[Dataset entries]
════════

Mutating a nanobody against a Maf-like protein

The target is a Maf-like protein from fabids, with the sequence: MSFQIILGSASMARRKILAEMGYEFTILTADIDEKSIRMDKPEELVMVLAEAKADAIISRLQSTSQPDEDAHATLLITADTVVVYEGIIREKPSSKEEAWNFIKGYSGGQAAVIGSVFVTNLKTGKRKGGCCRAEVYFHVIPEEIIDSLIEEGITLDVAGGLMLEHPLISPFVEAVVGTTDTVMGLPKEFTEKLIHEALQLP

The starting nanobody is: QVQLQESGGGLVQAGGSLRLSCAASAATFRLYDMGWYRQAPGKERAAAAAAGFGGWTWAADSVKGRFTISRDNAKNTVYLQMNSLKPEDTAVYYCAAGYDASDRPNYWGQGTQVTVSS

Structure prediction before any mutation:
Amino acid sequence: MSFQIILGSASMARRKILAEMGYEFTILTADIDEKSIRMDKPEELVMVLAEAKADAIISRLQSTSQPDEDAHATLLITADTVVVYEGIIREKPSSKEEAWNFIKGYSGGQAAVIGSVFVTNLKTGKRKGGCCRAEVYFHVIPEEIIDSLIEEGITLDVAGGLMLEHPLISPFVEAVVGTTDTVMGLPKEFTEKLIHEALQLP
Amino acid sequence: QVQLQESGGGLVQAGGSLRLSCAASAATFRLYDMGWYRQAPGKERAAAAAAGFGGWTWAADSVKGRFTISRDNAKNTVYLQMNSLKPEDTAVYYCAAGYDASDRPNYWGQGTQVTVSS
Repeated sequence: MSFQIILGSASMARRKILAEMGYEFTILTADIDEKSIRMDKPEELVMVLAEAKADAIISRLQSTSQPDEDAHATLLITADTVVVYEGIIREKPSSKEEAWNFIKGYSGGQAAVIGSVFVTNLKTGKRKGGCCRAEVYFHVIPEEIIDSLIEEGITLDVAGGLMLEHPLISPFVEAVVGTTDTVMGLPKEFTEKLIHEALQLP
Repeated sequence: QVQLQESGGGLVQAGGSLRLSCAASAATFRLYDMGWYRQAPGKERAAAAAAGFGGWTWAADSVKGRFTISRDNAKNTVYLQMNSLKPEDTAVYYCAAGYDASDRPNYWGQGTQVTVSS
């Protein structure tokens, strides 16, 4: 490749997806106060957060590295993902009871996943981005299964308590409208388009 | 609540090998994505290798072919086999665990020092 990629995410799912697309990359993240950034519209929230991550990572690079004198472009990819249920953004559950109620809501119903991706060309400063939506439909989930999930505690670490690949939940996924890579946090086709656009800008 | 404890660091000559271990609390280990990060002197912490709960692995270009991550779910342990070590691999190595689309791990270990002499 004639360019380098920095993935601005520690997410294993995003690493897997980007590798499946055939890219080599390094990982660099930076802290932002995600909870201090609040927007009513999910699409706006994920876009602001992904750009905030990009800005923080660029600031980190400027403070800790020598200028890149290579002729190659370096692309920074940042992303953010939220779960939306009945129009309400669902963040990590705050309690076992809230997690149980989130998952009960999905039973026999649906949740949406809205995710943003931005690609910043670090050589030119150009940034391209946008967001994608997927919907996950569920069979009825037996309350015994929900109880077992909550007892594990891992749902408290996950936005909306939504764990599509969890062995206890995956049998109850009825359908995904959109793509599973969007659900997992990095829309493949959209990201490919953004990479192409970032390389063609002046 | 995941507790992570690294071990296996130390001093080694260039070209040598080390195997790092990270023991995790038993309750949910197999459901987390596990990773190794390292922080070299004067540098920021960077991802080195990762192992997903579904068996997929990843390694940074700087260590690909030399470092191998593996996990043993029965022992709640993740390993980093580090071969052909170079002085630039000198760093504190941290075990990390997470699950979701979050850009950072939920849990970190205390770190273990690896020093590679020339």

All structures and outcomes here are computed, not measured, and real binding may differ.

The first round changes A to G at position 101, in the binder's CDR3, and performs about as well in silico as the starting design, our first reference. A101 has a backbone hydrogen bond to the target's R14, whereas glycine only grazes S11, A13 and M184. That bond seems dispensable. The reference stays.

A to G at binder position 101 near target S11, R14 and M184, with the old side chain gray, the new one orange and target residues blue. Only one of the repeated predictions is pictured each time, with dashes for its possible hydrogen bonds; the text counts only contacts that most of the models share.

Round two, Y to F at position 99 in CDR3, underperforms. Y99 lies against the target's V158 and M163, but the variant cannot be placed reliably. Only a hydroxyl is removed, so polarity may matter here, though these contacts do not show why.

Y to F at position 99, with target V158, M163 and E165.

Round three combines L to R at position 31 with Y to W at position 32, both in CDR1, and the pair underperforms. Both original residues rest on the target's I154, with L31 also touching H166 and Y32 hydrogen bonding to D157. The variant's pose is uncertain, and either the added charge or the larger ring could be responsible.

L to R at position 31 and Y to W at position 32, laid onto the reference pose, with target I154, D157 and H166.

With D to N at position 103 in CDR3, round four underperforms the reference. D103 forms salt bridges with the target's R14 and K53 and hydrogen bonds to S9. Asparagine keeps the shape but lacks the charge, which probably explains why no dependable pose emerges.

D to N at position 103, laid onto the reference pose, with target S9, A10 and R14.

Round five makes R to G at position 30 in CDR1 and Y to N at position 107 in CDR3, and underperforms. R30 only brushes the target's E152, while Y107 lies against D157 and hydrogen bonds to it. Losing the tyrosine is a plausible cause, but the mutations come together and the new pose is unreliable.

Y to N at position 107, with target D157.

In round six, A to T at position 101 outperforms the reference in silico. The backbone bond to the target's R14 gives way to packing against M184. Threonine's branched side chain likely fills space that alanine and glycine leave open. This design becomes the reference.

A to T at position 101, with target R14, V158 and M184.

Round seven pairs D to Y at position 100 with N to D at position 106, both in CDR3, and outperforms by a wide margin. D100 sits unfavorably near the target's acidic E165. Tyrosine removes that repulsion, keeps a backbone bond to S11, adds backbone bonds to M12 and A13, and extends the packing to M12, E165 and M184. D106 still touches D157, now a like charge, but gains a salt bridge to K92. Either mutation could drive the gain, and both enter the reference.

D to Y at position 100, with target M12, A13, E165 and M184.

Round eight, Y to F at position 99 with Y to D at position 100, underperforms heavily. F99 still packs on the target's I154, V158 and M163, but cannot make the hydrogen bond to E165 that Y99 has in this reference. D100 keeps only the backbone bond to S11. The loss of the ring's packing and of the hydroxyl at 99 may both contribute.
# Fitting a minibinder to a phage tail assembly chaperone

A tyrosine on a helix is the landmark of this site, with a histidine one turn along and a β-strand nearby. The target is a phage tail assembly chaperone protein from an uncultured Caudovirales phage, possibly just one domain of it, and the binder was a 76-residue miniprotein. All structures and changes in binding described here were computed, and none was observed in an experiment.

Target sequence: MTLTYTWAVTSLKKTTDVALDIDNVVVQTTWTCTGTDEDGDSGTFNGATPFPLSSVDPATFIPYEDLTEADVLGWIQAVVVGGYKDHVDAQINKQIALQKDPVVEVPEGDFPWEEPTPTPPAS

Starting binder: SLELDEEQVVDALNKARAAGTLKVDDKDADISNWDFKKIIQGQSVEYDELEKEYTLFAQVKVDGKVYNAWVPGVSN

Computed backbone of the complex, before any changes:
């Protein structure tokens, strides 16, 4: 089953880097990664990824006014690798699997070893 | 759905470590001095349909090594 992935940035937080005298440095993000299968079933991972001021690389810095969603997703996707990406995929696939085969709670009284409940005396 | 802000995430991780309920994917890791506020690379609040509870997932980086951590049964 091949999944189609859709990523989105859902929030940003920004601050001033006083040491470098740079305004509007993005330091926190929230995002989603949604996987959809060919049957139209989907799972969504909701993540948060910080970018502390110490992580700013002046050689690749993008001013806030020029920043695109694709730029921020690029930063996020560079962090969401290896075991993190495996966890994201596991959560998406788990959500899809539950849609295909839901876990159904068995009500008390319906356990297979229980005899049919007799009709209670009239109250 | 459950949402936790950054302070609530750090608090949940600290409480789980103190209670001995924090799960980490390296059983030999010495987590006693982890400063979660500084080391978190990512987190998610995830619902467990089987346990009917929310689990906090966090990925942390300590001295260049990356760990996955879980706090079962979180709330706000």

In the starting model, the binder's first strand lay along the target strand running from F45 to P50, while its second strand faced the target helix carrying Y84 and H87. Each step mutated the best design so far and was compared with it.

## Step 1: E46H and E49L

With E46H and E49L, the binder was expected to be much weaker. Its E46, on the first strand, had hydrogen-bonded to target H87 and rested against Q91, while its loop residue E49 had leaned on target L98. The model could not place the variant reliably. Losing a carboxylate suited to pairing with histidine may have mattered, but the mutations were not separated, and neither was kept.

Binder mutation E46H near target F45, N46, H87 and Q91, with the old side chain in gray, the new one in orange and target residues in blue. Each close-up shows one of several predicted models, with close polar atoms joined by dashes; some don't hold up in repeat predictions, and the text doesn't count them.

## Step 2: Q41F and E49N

════════

Lines holding "nanobody": copy each one from the records above.

Mutating a nanobody against a Maf-like protein
The starting nanobody is: QVQLQESGGGLVQAGGSLRLSCAASAATFRLYDMGWYRQAPGKERAAAAAAGFGGWTWAADSVKGRFTISRDNAKNTVYLQMNSLKPEDTAVYYCAAGYDASDRPNYWGQGTQVTVSS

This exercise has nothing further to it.